Costco is looking to protect itself against rising freight costs. Noam Galai/Getty Images
- Costco is renting its own container ships to import products from Asia to the US and Canada.
- It wants to sidestep the global shipping crisis and shield itself from shortages and rising costs.
- It’s also renting “several thousand” containers, Costco CFO Richard Galanti said.
In a call with analysts Thursday, Costco CFO Richard Galanti said the company had chartered three ships to import products from Asia to the US and Canada. This would help Costco avoid spending six times the normal price on shipping or containers through a third party, he said.
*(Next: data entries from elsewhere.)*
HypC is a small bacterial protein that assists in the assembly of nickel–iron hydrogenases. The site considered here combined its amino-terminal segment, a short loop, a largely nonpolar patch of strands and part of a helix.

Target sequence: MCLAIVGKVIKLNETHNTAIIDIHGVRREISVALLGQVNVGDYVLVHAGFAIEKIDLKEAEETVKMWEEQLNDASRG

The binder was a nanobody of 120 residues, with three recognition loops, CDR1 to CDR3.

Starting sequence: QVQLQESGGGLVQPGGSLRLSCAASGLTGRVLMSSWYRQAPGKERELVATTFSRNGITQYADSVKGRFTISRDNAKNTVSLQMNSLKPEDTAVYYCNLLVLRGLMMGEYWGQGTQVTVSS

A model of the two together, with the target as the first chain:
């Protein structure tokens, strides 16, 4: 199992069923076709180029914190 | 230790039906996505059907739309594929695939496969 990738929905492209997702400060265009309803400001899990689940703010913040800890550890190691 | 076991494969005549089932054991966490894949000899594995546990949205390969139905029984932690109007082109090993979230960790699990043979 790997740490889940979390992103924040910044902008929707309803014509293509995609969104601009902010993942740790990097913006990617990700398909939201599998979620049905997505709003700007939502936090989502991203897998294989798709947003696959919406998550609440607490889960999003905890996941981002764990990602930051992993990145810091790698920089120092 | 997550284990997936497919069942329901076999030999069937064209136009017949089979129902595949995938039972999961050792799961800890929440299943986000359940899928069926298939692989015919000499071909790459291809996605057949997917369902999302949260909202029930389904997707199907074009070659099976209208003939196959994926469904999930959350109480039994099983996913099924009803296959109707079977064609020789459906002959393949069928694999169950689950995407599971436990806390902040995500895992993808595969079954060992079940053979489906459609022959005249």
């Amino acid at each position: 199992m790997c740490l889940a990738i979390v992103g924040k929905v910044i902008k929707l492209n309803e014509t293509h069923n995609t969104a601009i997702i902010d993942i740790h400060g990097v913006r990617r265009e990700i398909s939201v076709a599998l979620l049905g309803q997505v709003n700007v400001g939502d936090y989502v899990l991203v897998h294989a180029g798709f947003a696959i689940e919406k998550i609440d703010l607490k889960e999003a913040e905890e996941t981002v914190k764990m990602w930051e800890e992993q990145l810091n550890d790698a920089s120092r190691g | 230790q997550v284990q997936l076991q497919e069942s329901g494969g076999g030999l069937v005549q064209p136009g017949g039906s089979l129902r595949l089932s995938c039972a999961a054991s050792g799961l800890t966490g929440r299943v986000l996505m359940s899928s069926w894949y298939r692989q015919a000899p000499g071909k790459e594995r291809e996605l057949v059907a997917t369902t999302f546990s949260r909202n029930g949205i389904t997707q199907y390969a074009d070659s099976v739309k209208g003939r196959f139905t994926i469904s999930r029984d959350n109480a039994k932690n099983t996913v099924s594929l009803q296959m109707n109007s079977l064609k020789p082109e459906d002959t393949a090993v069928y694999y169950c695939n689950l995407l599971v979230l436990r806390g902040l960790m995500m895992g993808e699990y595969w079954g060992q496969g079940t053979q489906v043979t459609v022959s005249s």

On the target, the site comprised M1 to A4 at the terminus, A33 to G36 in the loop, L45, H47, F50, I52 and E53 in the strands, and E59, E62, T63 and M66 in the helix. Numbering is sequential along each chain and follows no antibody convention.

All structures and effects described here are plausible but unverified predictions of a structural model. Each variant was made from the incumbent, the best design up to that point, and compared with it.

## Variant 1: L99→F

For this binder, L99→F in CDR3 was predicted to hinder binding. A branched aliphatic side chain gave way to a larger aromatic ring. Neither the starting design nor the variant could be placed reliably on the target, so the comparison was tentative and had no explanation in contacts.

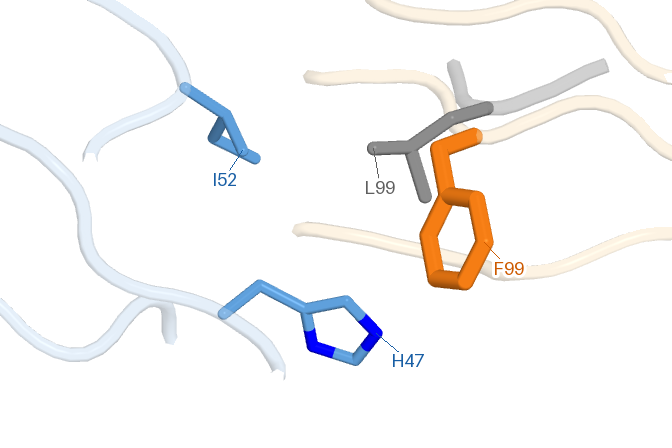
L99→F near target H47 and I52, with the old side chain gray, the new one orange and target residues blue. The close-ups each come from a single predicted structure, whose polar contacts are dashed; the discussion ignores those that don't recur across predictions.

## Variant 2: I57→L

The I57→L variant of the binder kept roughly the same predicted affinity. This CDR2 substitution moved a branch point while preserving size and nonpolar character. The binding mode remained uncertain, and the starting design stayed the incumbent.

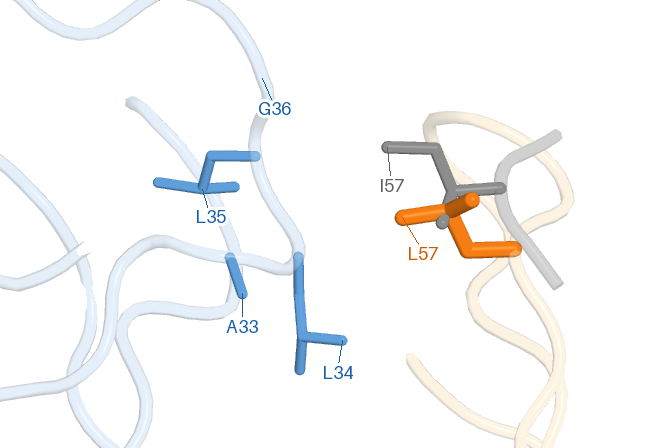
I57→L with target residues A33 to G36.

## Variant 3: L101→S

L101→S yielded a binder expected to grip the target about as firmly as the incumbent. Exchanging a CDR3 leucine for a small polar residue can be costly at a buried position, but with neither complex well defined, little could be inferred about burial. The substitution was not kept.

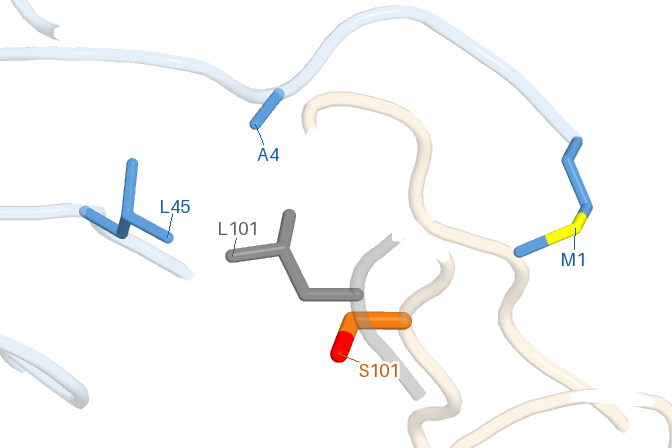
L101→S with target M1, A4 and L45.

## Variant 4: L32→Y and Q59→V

Each ship could carry between 800 and 1,000 containers at a time, he said. The company had also leased “several thousand containers for use on these ships,” he said.
Costco expected to make about 10 deliveries over the next year using these ships, accounting for about 20% of its imports from Asia, he said.
The big-box chain is among a large group of retailers grappling with an ongoing supply-chain crisis that’s causing delays and shortages.
Falling demand in the first half of 2020, followed by a surge at the back end of the year, has led to delays, port traffic jams, and blockages. A lack of containers and dock workers has made the situation worse.
At the same time, retailers are being hit by truck and driver shortages, leading to further delays and higher costs.
“As I discussed on last quarter’s call, inflationary factors abound,” Galanti said. “Higher labor costs, higher freight costs, higher transportation demand, along with container shortages and port delays. … It’s a lot of fun right now.”
Costco’s standard rollout time for new products in its stores had doubled in some cases, he said, adding that furniture, toys, computers, video games, and appliances had the biggest delays.